一番視聴されていたのは、去年の学祭ミスコンの動画だ。
他には『災害時における陸奥大と仙台市の連携』という、硬めのテーマの動画があった。レポーター役の高嶺さんが、仙台市や大学の人からテーマに沿った話を聞き、問題提起している。これが『ドキュメンタリー』だろうか。
動画を一通り見ていると『陸奥大学の男子は草食か否か!?』という、ずいぶん砕けたタイトルを見つけた。
(高嶺さんがこんな取材を?)
驚きつつ再生してみて……愕然とした。
「マジか」
ガックリきていると、スマホにLINEがきた。
舞からかな、と思ったが――今日、人生初の友人になってくれた、水無月葵からだ。
簡単な挨拶と『今度どこかに遊びに行こうよ』というメッセージ。
へこんでいた僕に、慈雨のごとく優しく染みこんでくる。
(友達ってのは、いいもんなんだな)
教えてくれた、舞と葵に感謝だ。
●
週末はいつものように舞とWCOをして『話す練習』、朗読や笑顔、姿勢などの基礎トレーニングをした。
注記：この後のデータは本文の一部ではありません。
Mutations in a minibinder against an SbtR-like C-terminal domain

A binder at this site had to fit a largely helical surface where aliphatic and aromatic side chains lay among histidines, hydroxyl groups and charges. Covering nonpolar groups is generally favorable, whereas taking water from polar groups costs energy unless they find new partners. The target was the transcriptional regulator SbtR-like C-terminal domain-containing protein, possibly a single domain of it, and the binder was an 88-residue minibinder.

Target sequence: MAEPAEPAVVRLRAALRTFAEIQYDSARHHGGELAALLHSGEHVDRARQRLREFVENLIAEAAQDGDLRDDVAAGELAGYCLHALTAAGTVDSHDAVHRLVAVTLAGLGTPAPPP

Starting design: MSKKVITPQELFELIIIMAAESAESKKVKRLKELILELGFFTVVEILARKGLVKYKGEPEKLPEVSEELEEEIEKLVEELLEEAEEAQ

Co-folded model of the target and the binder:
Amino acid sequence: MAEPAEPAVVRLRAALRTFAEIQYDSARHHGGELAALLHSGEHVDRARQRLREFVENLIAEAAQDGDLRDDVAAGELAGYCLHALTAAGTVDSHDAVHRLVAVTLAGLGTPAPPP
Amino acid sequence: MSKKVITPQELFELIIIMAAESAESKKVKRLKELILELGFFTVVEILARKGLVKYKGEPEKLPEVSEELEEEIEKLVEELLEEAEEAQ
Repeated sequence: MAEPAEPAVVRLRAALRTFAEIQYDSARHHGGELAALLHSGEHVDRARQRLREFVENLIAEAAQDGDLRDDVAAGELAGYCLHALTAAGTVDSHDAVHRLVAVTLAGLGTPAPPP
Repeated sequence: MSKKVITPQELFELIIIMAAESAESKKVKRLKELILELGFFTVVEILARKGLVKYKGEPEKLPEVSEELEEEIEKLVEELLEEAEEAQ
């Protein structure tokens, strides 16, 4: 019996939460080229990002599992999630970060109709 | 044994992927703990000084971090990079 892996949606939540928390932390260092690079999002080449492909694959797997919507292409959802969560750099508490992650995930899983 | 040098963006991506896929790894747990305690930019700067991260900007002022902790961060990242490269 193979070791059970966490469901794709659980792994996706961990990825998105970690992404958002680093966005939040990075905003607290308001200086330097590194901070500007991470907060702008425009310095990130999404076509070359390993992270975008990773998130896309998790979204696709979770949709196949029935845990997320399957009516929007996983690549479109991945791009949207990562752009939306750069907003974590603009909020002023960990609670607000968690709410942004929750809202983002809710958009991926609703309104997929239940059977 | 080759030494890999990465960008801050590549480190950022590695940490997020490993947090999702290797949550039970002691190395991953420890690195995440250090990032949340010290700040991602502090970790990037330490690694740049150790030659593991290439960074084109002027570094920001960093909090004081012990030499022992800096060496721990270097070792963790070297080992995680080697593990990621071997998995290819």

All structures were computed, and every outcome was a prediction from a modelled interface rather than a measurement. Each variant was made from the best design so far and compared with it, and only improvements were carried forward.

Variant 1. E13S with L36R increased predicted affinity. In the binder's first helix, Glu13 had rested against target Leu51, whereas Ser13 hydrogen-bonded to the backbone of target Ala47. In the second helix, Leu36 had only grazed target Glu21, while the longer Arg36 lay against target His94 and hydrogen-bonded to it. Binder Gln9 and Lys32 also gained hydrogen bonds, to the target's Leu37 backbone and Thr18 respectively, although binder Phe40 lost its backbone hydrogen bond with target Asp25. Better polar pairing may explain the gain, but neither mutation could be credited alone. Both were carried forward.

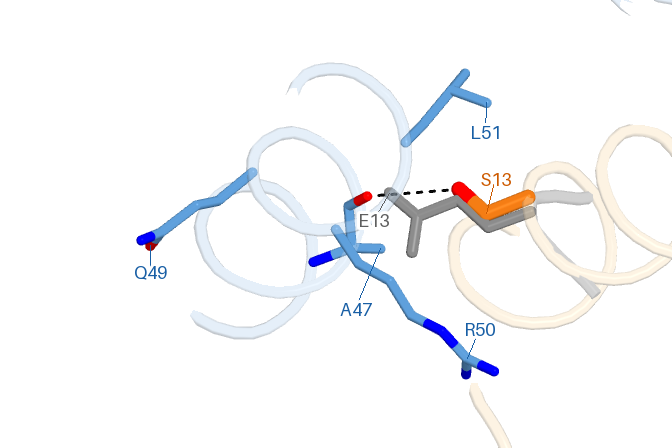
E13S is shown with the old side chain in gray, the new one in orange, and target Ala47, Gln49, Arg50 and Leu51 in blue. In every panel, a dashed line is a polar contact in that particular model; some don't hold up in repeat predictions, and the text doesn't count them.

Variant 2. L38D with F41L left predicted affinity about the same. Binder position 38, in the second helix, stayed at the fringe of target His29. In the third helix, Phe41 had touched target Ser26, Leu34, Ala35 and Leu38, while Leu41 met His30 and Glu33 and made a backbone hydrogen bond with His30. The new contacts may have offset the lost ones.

むろんひとりで本を読んだり、仙台を散策したりもする。
街を観察すれば、伊達正宗による都市作りの意図が垣間見え、その深謀遠慮に感嘆させられるのだ。た、たまらねぇ……。
そして月曜日。『放送研に入る』クエスト決行の日。
講義を受けたあと、大学の本館の一階――放送室へやってきた。
ここが放送研の部室らしい。
ドアの上には『放送中』と書かれたランプがある。病院の『手術中』のアレみたいだ。これが点灯したら、大学全体に放送が流れるのかな?
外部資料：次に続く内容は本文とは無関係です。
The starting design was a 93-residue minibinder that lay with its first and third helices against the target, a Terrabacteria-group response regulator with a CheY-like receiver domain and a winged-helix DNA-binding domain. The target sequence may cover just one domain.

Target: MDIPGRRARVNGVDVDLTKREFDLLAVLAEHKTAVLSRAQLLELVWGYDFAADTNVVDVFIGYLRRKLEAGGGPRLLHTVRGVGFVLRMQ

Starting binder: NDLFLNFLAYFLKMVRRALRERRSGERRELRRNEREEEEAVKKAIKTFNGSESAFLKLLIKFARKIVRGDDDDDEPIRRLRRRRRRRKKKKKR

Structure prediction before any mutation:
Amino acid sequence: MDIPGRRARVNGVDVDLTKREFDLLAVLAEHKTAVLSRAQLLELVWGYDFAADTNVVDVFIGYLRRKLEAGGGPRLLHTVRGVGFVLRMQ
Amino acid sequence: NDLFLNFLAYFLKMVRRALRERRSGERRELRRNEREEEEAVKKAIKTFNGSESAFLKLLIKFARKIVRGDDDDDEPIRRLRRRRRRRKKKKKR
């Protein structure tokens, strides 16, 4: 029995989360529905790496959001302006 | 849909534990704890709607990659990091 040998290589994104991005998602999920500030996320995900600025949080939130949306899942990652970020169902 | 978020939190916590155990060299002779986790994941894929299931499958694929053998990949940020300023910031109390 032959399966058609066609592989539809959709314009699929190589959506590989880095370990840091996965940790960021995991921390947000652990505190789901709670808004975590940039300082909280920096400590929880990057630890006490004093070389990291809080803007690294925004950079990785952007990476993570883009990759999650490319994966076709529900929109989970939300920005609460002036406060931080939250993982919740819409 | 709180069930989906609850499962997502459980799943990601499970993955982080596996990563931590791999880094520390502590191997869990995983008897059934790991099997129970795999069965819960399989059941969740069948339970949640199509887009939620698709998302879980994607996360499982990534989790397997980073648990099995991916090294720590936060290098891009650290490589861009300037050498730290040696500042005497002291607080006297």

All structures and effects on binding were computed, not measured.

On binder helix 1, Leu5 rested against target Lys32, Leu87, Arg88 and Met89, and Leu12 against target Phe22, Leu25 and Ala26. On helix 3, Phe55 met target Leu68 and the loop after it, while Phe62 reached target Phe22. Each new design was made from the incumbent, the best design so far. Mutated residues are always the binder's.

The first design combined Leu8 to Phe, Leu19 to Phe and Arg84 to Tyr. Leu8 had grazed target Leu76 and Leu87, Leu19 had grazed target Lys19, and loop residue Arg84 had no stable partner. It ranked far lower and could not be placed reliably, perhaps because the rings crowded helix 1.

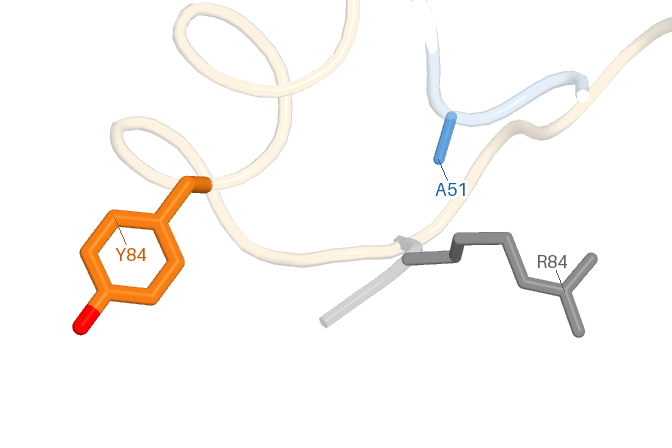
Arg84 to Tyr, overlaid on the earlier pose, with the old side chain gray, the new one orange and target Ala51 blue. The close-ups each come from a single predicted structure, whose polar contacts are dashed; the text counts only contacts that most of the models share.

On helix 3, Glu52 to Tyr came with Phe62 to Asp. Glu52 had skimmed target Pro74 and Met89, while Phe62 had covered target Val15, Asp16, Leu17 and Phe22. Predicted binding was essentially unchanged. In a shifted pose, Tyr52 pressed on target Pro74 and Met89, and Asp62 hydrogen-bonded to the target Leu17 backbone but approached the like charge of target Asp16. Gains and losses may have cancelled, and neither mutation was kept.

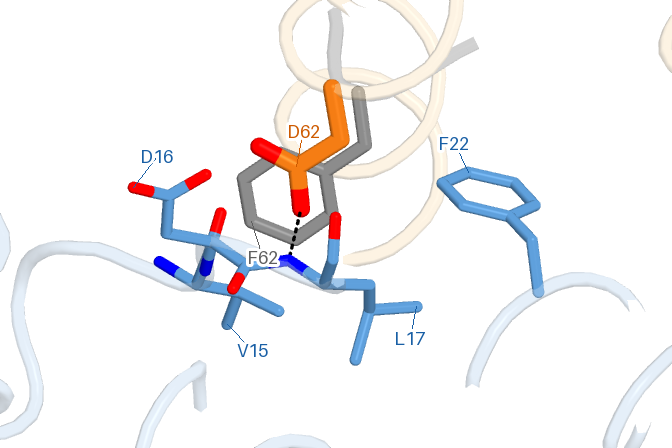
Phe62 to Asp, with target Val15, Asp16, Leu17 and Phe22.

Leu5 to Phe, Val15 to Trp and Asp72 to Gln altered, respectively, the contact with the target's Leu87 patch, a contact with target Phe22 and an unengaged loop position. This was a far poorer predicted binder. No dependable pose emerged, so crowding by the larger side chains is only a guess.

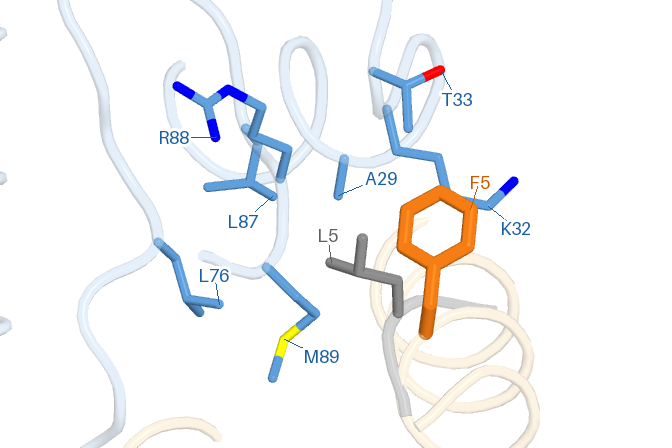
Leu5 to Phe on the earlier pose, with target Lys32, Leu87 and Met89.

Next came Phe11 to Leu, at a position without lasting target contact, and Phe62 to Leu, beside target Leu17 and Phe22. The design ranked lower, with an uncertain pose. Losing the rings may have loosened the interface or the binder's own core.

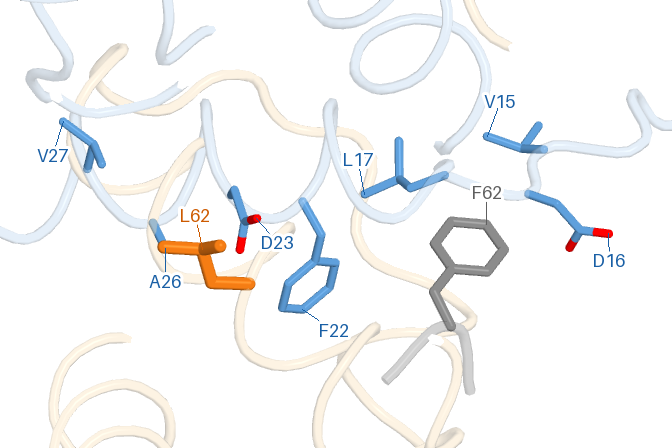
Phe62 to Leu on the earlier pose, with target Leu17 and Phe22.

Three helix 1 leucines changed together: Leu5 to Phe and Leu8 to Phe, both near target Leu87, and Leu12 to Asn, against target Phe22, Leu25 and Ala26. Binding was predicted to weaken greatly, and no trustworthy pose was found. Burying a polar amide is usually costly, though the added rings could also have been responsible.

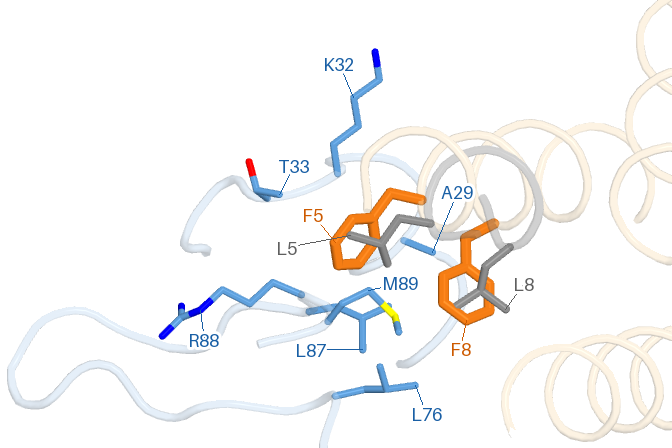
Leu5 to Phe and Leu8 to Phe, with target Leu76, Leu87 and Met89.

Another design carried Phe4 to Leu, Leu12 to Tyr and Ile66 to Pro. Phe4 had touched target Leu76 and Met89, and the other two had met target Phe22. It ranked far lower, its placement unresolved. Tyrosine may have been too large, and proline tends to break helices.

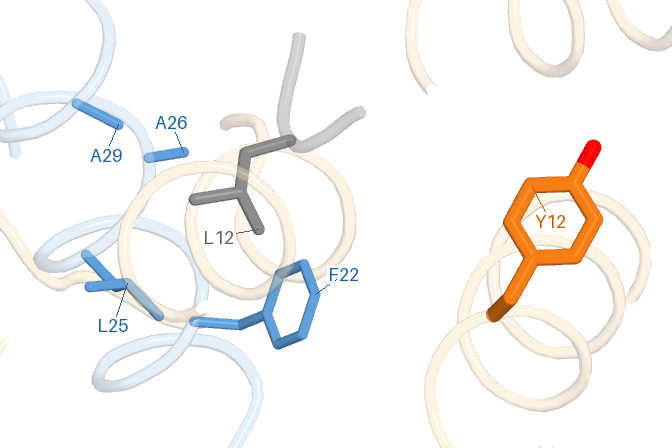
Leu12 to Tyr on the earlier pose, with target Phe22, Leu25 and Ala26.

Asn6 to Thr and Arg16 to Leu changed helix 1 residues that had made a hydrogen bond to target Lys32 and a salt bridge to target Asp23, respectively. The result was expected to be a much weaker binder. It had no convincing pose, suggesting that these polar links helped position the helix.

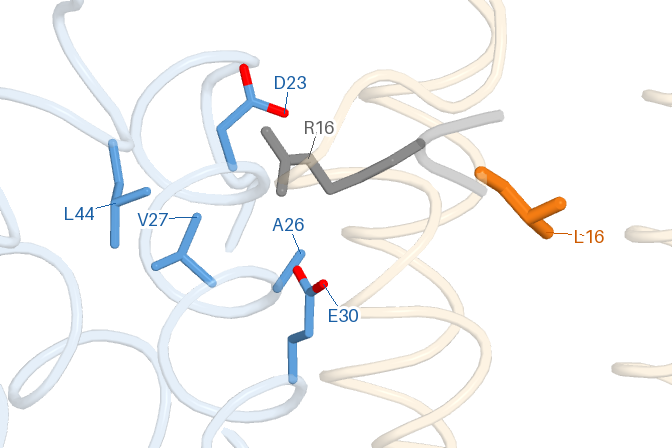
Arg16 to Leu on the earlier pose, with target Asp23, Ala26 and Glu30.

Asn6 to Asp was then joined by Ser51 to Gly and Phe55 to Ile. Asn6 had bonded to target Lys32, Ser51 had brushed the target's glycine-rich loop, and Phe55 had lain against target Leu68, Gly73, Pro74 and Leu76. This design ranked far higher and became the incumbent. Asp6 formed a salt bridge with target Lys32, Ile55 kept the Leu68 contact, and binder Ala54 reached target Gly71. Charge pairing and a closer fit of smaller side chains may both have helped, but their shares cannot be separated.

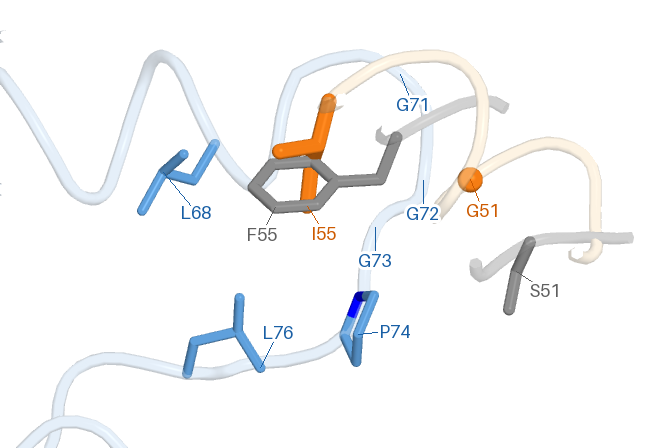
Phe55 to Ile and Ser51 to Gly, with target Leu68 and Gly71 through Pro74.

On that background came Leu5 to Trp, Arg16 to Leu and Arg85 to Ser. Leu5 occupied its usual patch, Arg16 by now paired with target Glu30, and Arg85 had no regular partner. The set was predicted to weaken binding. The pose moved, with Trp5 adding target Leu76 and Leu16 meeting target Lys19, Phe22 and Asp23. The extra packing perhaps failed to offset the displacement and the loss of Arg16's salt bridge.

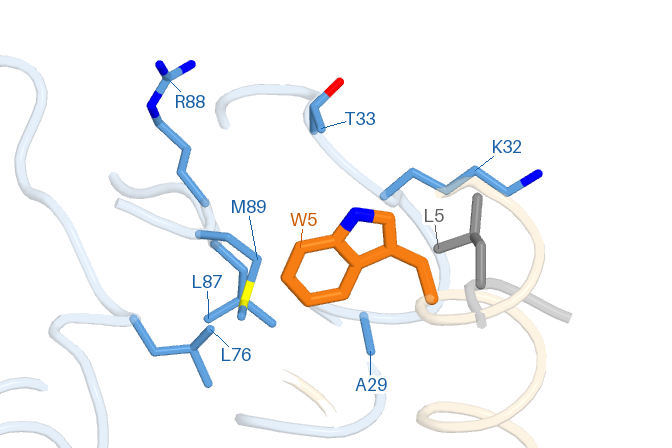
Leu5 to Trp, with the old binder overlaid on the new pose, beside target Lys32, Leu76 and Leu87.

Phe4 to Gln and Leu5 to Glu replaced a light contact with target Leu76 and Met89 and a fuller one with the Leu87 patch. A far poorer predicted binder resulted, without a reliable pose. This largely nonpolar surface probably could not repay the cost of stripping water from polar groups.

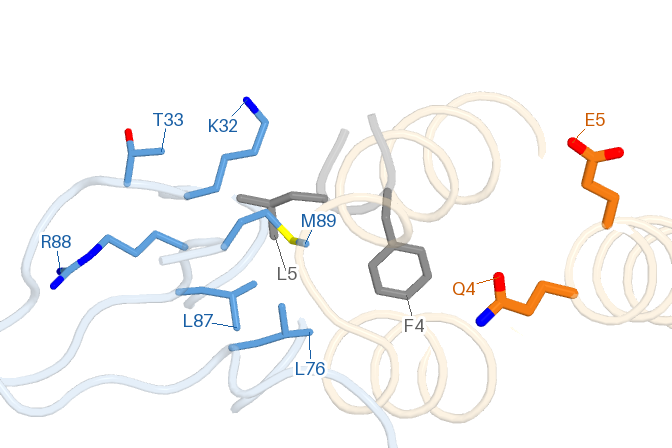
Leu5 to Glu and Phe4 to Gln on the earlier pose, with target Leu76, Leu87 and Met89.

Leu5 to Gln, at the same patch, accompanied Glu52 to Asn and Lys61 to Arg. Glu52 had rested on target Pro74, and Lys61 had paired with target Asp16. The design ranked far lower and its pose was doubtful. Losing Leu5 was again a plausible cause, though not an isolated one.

ドアの向こうに、高嶺先輩たち放送研の面々がいるのだろう。
僕はスマホを取り出し、舞にLINE電話をかけた。クエスト開始前にそうするよう指示されていたのだ。
『センパイ、そろそろ放送室へ突入ですか?』
「うん……怖いな」
『怖い? もう9月で、人間関係固まってるところに飛び込むからですか』
「違うよ」
転校を繰り返してきたので、そういう状況は慣れっこだ。
「好きな人に、久しぶりに間近で会うのが怖い」
『――』
舞がとつぜん、無言になった。
どうしたんだろう?
『……ああ、すみません。電波が悪くなったみたいです』
「そうなのか」
『ではセンパイ、このまま通話状態にしておいてください』
「どうして?」
『私も高嶺さんがどんな人か、もっと知りたいんです』
(これからの、クエストの参考にするためかな?)
僕はスマホを、ジャケットの胸ポケットにしまった。
放送室のドアノブに手をかけ――少しためらったあと、引いた。かなり重い。防音のためだろう。
朗読で鍛えた声を出す。
「失礼します!」
「んぁ?」
パイプ椅子にだらしなく座っていた女性が、声をあげた。こちらへ近づいてくる。
派手な人だった。
眩しいほどの金髪。肌は日焼けして真っ黒。ブラウスの胸元をガッツリあけて、スカートが太股までしかない――ゴリゴリのギャルだ。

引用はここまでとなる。